__WORK TASK__: Every line in the entries that holds "template" should be identified and copied.

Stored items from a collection
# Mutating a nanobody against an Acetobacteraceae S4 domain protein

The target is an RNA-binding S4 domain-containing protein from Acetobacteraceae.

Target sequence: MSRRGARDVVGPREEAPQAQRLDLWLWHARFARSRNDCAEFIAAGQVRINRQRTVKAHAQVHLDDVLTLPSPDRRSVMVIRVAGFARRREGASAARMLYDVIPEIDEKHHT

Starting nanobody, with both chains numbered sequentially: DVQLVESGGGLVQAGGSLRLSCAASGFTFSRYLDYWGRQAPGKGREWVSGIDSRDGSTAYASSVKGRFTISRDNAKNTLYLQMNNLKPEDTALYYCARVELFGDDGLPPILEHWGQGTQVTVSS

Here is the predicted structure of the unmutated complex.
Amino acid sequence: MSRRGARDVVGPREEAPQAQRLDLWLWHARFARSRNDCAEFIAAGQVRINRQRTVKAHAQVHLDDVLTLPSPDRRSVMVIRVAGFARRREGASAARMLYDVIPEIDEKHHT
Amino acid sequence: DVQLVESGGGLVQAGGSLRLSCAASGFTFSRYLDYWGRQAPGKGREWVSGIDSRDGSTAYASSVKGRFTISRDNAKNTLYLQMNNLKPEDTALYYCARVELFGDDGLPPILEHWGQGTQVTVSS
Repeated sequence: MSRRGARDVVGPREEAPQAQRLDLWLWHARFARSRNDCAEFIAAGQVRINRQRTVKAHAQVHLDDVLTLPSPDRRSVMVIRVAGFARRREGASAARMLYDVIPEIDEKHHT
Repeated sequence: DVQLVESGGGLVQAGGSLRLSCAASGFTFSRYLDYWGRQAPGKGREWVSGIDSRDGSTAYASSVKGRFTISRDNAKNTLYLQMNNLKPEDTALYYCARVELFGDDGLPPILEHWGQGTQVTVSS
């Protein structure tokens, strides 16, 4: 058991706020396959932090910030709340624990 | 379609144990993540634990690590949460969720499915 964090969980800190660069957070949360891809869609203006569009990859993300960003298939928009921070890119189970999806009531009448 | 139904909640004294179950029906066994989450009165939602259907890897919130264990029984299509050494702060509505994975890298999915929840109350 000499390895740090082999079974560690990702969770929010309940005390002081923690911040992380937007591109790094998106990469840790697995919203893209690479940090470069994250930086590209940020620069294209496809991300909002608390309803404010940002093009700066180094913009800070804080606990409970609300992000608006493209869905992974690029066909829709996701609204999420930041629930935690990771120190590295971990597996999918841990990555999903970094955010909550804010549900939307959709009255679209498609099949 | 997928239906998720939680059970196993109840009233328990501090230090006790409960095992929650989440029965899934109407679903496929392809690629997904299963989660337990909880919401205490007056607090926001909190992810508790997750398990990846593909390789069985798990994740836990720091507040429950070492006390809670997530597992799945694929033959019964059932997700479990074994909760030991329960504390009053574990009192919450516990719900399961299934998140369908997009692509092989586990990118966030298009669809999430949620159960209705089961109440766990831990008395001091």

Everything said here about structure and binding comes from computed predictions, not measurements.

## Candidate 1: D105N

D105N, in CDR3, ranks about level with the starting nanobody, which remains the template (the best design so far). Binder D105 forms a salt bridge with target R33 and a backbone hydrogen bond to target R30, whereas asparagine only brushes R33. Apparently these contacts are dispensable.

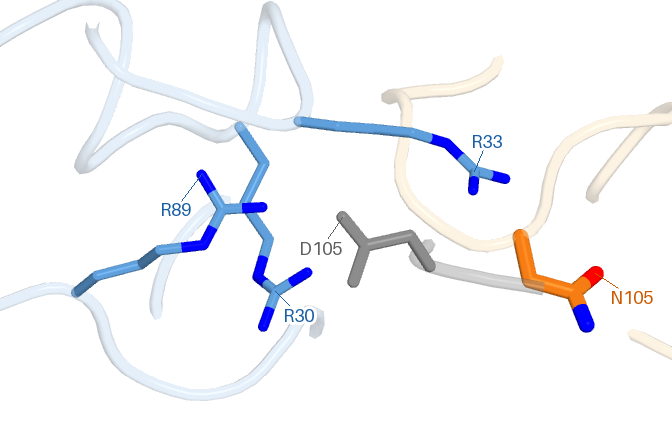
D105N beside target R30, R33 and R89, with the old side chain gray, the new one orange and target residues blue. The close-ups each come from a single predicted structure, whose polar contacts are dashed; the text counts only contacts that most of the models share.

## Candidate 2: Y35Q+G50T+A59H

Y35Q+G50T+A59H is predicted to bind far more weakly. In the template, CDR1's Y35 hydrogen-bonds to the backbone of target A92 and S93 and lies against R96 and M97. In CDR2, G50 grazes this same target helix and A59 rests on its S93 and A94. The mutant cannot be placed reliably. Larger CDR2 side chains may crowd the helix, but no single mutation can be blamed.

__ANSWER TO THE EXERCISE__:
D105N, in CDR3, ranks about level with the starting nanobody, which remains the template (the best design so far). Binder D105 forms a salt bridge with target R33 and a backbone hydrogen bond to target R30, whereas asparagine only brushes R33. Apparently these contacts are dispensable.
Y35Q+G50T+A59H is predicted to bind far more weakly. In the template, CDR1's Y35 hydrogen-bonds to the backbone of target A92 and S93 and lies against R96 and M97. In CDR2, G50 grazes this same target helix and A59 rests on its S93 and A94. The mutant cannot be placed reliably. Larger CDR2 side chains may crowd the helix, but no single mutation can be blamed.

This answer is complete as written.